**What is needed**
Set down exactly, from the records below, the line with "The target is a DUF4398" through the line with "Co-folded model of", and nothing else.

(Records from a dataset)
------------------------------------------------------------------------

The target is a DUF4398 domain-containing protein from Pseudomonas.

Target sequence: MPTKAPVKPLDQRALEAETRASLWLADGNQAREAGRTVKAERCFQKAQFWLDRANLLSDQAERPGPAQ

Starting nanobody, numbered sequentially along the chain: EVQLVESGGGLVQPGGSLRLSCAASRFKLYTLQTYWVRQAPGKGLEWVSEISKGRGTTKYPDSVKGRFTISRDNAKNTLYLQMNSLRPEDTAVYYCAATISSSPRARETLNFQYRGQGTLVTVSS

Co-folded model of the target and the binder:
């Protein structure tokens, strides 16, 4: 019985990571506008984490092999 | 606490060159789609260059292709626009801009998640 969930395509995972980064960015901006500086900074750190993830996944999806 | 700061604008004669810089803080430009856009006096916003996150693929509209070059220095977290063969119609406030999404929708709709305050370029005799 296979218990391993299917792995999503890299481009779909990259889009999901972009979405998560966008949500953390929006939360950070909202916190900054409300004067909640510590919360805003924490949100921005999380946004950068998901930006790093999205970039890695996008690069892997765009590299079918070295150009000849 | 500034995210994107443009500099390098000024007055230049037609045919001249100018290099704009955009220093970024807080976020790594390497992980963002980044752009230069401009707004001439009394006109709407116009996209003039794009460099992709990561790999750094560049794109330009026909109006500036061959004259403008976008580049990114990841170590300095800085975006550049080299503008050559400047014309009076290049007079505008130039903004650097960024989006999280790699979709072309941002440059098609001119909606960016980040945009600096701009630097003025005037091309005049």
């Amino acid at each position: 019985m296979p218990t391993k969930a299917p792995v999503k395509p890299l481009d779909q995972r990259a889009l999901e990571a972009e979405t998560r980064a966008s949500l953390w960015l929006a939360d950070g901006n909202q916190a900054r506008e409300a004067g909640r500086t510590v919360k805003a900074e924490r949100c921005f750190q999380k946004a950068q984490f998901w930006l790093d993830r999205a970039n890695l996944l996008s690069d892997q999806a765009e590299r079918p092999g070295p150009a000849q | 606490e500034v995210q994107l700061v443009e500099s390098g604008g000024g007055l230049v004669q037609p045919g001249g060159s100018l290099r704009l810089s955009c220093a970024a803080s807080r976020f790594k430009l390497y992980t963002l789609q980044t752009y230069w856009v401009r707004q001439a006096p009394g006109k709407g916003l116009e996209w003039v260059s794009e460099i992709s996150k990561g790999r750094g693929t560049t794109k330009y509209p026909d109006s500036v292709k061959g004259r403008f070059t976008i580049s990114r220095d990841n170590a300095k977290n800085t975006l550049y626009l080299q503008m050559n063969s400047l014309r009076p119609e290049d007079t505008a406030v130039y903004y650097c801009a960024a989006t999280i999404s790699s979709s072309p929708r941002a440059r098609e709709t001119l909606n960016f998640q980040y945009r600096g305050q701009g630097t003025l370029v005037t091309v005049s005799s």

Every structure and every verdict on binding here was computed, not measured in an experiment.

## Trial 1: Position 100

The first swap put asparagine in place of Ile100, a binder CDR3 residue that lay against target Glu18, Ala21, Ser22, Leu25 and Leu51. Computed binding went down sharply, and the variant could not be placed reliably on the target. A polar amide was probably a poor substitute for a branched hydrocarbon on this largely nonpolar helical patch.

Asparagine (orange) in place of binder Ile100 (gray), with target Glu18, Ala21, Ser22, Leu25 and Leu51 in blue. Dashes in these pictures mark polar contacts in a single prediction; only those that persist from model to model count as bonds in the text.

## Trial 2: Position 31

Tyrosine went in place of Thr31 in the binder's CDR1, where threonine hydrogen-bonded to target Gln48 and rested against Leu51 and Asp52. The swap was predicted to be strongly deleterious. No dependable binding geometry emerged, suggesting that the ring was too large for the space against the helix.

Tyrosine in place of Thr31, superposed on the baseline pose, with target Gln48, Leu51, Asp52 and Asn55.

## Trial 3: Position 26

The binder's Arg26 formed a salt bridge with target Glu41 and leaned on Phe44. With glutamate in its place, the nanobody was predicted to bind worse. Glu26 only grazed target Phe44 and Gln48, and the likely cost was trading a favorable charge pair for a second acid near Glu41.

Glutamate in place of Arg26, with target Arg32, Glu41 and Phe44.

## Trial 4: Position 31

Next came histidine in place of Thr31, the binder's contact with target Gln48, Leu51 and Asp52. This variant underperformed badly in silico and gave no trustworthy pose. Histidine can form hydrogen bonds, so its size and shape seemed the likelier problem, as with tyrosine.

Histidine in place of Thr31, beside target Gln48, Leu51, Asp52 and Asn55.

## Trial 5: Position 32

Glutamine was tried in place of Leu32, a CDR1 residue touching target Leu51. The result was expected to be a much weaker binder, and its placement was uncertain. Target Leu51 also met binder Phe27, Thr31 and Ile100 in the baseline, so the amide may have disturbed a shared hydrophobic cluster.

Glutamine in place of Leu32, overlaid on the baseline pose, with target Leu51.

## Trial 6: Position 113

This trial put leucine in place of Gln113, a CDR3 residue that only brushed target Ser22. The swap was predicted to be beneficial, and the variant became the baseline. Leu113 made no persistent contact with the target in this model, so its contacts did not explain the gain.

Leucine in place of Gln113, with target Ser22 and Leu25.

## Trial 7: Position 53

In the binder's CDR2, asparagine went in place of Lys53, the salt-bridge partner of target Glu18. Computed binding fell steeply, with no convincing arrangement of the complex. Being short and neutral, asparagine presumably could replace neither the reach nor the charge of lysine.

------------------------------------------------------------------------

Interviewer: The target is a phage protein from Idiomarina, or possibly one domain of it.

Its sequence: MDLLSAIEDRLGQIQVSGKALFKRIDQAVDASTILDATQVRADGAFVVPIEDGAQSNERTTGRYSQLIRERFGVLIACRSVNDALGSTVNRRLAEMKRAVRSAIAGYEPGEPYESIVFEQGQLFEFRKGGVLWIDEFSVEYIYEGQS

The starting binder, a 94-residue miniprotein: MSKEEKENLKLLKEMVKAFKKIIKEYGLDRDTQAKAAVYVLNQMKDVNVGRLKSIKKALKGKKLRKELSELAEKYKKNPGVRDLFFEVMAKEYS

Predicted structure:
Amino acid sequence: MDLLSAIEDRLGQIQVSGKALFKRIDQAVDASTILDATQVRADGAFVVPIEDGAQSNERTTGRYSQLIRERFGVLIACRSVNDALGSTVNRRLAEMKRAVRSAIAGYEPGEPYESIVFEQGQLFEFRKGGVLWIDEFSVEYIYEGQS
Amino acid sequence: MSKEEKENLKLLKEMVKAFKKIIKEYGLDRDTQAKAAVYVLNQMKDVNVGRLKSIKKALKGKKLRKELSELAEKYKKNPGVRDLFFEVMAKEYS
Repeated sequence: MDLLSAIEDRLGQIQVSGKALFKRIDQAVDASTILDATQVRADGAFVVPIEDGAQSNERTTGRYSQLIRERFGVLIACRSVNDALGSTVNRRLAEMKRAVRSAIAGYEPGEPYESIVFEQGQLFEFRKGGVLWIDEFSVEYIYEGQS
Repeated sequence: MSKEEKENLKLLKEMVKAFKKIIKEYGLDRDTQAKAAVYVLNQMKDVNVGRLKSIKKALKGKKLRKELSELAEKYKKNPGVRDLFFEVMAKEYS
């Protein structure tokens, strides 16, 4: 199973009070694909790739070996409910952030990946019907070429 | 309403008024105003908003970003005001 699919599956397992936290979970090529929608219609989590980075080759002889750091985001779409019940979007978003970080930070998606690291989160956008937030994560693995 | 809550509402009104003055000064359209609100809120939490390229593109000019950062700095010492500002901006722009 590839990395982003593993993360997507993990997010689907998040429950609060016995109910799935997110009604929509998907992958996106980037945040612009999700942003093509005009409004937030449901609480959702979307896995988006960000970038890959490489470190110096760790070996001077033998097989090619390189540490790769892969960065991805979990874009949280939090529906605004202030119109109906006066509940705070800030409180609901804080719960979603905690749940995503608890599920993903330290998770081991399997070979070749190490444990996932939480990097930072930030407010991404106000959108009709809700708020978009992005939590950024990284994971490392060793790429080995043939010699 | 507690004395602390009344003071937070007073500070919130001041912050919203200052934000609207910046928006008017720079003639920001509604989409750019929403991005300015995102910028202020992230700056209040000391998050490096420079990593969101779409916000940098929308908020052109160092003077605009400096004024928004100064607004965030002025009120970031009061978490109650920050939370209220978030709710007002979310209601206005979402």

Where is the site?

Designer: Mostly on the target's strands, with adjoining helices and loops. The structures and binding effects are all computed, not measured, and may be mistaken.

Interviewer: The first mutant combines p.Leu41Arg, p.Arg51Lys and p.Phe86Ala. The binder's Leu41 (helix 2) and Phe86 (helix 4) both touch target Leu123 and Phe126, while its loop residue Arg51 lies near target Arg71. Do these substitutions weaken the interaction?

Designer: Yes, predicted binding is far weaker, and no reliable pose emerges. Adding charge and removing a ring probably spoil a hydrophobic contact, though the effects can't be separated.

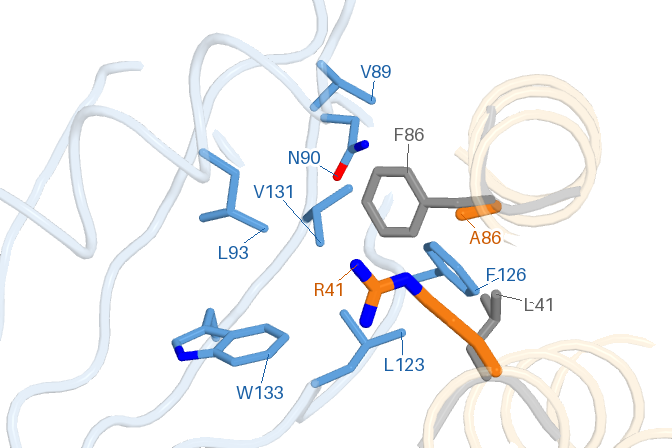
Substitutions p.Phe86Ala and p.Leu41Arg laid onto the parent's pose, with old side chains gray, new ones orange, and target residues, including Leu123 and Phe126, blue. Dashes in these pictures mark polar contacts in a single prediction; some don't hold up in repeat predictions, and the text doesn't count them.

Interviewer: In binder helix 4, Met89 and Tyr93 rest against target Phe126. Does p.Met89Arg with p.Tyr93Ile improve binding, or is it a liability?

------------------------------------------------------------------------

**Response for this exercise**
The target is a DUF4398 domain-containing protein from Pseudomonas.

Target sequence: MPTKAPVKPLDQRALEAETRASLWLADGNQAREAGRTVKAERCFQKAQFWLDRANLLSDQAERPGPAQ

Starting nanobody, numbered sequentially along the chain: EVQLVESGGGLVQPGGSLRLSCAASRFKLYTLQTYWVRQAPGKGLEWVSEISKGRGTTKYPDSVKGRFTISRDNAKNTLYLQMNSLRPEDTAVYYCAATISSSPRARETLNFQYRGQGTLVTVSS

Co-folded model of the target and the binder:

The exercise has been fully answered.